[Items from a data source]
Content starts
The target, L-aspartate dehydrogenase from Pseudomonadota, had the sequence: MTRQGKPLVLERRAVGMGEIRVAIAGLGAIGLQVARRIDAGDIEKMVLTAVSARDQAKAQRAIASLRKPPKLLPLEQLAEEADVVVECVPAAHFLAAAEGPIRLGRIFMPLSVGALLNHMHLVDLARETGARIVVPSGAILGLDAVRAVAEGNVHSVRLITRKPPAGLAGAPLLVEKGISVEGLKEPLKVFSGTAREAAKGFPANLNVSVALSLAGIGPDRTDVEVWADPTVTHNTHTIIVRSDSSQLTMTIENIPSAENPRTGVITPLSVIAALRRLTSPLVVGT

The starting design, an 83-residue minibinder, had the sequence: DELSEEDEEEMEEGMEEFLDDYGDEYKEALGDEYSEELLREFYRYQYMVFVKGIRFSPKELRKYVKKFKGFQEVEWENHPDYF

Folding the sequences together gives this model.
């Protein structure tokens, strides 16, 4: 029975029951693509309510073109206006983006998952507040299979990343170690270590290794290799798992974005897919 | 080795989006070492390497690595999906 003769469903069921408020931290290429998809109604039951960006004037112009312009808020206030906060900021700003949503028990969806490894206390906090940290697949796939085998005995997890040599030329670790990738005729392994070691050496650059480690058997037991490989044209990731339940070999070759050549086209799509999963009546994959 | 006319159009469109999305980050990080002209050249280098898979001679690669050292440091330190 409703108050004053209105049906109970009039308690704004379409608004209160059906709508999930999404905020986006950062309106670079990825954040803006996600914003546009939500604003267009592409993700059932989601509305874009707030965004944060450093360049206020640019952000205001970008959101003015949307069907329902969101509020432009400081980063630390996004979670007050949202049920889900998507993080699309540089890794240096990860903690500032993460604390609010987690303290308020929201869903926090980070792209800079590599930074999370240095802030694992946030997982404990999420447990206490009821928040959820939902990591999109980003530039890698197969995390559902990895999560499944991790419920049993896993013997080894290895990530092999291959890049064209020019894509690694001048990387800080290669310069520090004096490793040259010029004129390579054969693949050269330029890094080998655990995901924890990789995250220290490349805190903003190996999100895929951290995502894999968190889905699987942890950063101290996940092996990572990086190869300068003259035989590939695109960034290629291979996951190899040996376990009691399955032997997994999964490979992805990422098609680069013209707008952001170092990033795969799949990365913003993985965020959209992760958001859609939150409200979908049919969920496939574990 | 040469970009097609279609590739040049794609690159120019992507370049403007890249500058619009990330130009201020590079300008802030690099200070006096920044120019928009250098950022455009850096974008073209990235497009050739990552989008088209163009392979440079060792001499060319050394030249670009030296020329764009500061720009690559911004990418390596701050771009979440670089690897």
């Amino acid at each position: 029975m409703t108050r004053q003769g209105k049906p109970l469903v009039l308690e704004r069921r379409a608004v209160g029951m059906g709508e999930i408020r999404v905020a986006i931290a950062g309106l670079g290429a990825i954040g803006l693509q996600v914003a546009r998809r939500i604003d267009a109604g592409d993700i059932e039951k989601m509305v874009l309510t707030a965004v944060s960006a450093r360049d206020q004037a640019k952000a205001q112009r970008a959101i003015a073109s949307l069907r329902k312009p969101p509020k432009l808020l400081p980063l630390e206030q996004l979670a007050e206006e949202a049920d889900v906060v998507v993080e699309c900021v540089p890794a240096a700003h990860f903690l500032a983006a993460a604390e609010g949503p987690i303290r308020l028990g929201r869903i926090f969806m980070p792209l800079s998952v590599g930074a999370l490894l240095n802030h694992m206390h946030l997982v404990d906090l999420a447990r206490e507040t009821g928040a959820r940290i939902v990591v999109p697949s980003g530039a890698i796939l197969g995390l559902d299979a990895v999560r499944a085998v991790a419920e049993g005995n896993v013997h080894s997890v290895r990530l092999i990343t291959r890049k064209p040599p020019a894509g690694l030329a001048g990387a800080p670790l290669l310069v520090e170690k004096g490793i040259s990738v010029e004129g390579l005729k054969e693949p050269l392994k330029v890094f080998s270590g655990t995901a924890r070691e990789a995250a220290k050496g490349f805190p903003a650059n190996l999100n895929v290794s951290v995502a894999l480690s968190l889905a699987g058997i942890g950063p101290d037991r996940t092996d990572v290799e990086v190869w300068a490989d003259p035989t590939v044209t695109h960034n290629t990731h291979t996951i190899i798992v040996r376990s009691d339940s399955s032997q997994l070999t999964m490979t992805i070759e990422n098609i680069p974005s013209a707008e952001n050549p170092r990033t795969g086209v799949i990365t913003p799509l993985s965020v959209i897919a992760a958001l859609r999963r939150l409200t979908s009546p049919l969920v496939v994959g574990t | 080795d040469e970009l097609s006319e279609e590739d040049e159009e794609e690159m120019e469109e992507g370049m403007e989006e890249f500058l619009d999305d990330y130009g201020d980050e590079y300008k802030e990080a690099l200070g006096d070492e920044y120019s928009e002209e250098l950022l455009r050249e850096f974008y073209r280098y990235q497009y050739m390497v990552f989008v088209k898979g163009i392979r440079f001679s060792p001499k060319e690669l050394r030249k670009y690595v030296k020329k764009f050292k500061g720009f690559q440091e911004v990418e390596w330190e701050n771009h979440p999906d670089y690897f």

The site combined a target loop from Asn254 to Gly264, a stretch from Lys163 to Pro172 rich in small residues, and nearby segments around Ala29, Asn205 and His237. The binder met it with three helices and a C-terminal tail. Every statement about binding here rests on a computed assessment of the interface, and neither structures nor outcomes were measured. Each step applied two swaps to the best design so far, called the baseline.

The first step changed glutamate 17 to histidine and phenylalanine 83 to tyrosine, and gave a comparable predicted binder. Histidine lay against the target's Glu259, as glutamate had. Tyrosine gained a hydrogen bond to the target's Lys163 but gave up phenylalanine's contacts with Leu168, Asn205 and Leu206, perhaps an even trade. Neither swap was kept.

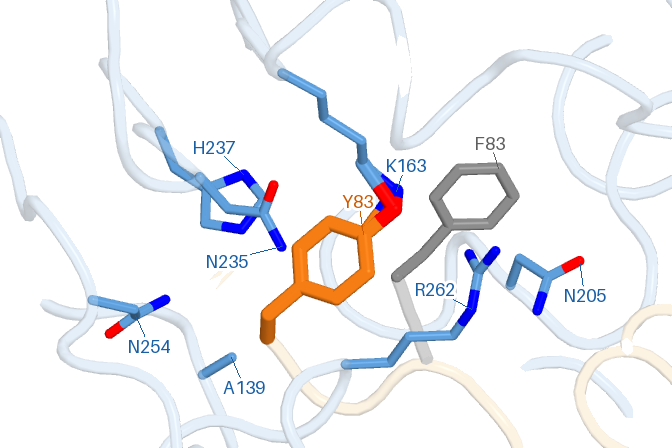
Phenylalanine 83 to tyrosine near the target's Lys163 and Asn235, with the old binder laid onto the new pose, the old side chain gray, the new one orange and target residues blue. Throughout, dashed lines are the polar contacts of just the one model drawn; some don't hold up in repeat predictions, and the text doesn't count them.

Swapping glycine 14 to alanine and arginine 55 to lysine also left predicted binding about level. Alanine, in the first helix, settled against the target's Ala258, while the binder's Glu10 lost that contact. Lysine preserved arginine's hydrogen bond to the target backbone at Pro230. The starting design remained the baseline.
Content ends
§ Exercise directions:
Lines from the top of the entries through the line with "Folding the sequences" are to be transcribed exactly, and nothing more.

§ Written solution:
The target, L-aspartate dehydrogenase from Pseudomonadota, had the sequence: MTRQGKPLVLERRAVGMGEIRVAIAGLGAIGLQVARRIDAGDIEKMVLTAVSARDQAKAQRAIASLRKPPKLLPLEQLAEEADVVVECVPAAHFLAAAEGPIRLGRIFMPLSVGALLNHMHLVDLARETGARIVVPSGAILGLDAVRAVAEGNVHSVRLITRKPPAGLAGAPLLVEKGISVEGLKEPLKVFSGTAREAAKGFPANLNVSVALSLAGIGPDRTDVEVWADPTVTHNTHTIIVRSDSSQLTMTIENIPSAENPRTGVITPLSVIAALRRLTSPLVVGT

The starting design, an 83-residue minibinder, had the sequence: DELSEEDEEEMEEGMEEFLDDYGDEYKEALGDEYSEELLREFYRYQYMVFVKGIRFSPKELRKYVKKFKGFQEVEWENHPDYF

Folding the sequences together gives this model.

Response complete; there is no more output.